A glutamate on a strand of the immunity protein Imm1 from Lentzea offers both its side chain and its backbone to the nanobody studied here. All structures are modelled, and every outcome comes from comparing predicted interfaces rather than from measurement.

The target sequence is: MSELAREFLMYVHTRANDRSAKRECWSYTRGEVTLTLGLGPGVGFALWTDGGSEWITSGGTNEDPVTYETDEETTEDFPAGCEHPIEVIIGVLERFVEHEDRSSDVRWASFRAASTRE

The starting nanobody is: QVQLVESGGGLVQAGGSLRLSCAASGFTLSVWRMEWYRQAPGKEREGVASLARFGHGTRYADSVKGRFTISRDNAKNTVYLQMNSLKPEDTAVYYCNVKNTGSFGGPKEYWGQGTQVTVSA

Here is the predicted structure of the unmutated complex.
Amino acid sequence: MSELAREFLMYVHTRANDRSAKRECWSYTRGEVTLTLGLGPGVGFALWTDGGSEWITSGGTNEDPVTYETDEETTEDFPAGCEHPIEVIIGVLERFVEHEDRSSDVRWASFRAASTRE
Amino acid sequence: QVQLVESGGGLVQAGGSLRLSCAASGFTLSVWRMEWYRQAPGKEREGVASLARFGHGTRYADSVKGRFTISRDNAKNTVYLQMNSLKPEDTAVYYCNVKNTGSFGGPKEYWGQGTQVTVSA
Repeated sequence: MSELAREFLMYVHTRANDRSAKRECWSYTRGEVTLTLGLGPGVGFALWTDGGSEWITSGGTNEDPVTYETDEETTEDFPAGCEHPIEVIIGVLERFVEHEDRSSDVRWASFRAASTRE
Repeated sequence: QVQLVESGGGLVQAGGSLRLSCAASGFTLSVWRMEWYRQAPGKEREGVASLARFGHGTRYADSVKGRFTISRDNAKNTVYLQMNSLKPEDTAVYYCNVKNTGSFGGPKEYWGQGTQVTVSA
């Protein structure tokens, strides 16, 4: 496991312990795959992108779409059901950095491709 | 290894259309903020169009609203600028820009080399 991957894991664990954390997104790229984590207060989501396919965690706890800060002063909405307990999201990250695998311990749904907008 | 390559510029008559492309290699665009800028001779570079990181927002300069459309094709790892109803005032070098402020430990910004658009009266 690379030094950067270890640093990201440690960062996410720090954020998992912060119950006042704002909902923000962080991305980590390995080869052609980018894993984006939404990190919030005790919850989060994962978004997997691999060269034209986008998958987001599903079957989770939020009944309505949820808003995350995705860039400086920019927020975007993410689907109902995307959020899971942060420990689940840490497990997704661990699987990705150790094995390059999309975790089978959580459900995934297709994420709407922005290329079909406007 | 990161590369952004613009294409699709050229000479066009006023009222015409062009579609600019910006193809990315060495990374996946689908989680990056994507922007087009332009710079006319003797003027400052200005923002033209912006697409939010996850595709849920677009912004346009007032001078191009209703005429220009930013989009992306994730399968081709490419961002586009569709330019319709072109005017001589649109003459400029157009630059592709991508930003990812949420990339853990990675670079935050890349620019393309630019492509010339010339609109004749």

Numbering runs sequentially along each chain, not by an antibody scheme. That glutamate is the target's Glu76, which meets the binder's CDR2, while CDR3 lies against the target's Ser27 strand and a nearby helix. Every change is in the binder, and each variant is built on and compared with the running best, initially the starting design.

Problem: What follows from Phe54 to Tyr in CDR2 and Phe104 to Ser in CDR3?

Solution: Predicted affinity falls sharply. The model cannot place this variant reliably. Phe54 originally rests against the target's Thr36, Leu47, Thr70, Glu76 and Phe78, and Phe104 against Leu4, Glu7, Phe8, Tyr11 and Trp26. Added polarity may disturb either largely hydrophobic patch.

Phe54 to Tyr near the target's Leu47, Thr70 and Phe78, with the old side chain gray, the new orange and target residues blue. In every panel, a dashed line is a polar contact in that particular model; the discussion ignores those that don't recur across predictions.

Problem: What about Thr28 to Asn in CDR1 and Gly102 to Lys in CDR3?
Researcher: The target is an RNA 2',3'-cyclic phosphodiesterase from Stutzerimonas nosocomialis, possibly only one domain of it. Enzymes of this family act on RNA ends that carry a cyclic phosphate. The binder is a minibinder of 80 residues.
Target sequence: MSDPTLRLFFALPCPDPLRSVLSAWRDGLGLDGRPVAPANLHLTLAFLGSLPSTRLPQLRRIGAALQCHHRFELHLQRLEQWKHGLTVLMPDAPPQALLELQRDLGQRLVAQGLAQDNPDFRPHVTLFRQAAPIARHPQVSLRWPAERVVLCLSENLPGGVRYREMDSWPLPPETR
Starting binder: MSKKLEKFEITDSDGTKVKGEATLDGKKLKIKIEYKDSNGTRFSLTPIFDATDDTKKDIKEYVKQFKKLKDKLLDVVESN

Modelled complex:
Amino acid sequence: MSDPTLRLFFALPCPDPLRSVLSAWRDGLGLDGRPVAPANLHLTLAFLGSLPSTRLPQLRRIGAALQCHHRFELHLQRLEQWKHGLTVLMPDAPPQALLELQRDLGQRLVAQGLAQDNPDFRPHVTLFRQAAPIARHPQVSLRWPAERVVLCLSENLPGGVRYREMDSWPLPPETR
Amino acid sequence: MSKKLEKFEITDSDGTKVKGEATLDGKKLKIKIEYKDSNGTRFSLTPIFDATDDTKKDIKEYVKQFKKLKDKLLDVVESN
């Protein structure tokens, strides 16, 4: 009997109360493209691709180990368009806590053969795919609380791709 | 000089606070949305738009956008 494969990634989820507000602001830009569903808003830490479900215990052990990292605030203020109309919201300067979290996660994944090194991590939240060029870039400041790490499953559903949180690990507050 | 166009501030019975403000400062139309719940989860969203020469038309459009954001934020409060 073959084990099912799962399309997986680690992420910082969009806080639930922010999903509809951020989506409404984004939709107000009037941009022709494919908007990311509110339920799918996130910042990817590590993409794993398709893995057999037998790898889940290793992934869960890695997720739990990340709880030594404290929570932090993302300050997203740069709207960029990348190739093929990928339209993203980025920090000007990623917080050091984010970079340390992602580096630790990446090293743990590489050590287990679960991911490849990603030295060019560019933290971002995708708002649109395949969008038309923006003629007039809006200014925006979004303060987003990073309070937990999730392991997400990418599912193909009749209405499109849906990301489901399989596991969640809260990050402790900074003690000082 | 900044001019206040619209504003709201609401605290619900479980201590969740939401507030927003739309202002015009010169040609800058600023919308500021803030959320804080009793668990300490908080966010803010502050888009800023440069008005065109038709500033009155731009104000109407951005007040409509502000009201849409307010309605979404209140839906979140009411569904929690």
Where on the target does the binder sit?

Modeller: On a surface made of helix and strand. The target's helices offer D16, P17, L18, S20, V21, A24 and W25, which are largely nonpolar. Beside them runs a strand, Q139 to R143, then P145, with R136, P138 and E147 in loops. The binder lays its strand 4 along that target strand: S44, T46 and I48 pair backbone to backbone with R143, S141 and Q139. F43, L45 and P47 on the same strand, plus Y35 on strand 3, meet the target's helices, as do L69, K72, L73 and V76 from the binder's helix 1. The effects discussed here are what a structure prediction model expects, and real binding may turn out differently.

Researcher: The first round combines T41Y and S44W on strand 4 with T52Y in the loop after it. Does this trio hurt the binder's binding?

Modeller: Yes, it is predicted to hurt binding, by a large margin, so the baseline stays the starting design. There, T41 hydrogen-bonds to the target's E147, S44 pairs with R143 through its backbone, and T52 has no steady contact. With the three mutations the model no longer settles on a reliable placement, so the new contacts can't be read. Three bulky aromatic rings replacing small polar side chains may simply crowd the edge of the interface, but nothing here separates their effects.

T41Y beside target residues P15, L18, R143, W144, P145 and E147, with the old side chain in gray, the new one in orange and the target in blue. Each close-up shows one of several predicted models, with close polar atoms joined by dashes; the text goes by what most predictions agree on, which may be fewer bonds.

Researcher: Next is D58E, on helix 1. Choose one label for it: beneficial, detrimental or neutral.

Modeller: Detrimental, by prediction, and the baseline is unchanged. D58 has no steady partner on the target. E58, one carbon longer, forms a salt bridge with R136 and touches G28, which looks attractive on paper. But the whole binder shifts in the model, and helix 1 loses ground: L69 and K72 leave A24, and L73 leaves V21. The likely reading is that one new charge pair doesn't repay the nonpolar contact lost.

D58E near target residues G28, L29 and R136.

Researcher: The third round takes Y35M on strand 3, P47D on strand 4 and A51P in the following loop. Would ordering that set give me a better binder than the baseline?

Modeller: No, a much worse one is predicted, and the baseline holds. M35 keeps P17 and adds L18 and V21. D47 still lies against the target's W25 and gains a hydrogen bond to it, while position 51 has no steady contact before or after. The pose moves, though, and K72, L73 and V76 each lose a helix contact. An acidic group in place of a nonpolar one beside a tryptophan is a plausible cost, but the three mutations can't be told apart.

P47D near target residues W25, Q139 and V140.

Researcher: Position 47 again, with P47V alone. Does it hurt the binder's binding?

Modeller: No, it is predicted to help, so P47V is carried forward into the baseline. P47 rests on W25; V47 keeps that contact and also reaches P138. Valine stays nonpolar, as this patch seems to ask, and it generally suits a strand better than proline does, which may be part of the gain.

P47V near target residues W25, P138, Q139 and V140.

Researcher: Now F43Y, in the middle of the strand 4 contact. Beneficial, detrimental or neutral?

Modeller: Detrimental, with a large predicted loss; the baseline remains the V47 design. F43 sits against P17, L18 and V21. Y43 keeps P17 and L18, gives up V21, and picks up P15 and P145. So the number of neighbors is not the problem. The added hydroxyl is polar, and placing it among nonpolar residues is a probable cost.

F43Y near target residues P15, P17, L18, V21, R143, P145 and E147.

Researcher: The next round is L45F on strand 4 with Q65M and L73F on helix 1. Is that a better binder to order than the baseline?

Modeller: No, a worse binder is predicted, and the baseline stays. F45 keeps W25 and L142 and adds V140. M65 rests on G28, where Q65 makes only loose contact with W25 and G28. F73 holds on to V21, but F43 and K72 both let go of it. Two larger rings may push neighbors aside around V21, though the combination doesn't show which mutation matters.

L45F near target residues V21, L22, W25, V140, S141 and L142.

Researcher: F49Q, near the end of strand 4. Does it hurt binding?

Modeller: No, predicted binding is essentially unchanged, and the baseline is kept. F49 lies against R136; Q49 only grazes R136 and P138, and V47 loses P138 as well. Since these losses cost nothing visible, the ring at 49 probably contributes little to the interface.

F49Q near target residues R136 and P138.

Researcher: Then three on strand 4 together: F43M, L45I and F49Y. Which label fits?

** Exercise objective **
Isolate each line of the listing above that includes "MSELAREFLMYVHTRANDRSAKRECWSYTRGEVTLTLGLGPGVGFALWTDGGSEWITSGGTNEDPVTYETDEETTEDFPAGCEHPIEVIIGVLERFVEHEDRSSDVRWASFRAASTRE". Copy it.

** Written answer **
The target sequence is: MSELAREFLMYVHTRANDRSAKRECWSYTRGEVTLTLGLGPGVGFALWTDGGSEWITSGGTNEDPVTYETDEETTEDFPAGCEHPIEVIIGVLERFVEHEDRSSDVRWASFRAASTRE
Amino acid sequence: MSELAREFLMYVHTRANDRSAKRECWSYTRGEVTLTLGLGPGVGFALWTDGGSEWITSGGTNEDPVTYETDEETTEDFPAGCEHPIEVIIGVLERFVEHEDRSSDVRWASFRAASTRE
Repeated sequence: MSELAREFLMYVHTRANDRSAKRECWSYTRGEVTLTLGLGPGVGFALWTDGGSEWITSGGTNEDPVTYETDEETTEDFPAGCEHPIEVIIGVLERFVEHEDRSSDVRWASFRAASTRE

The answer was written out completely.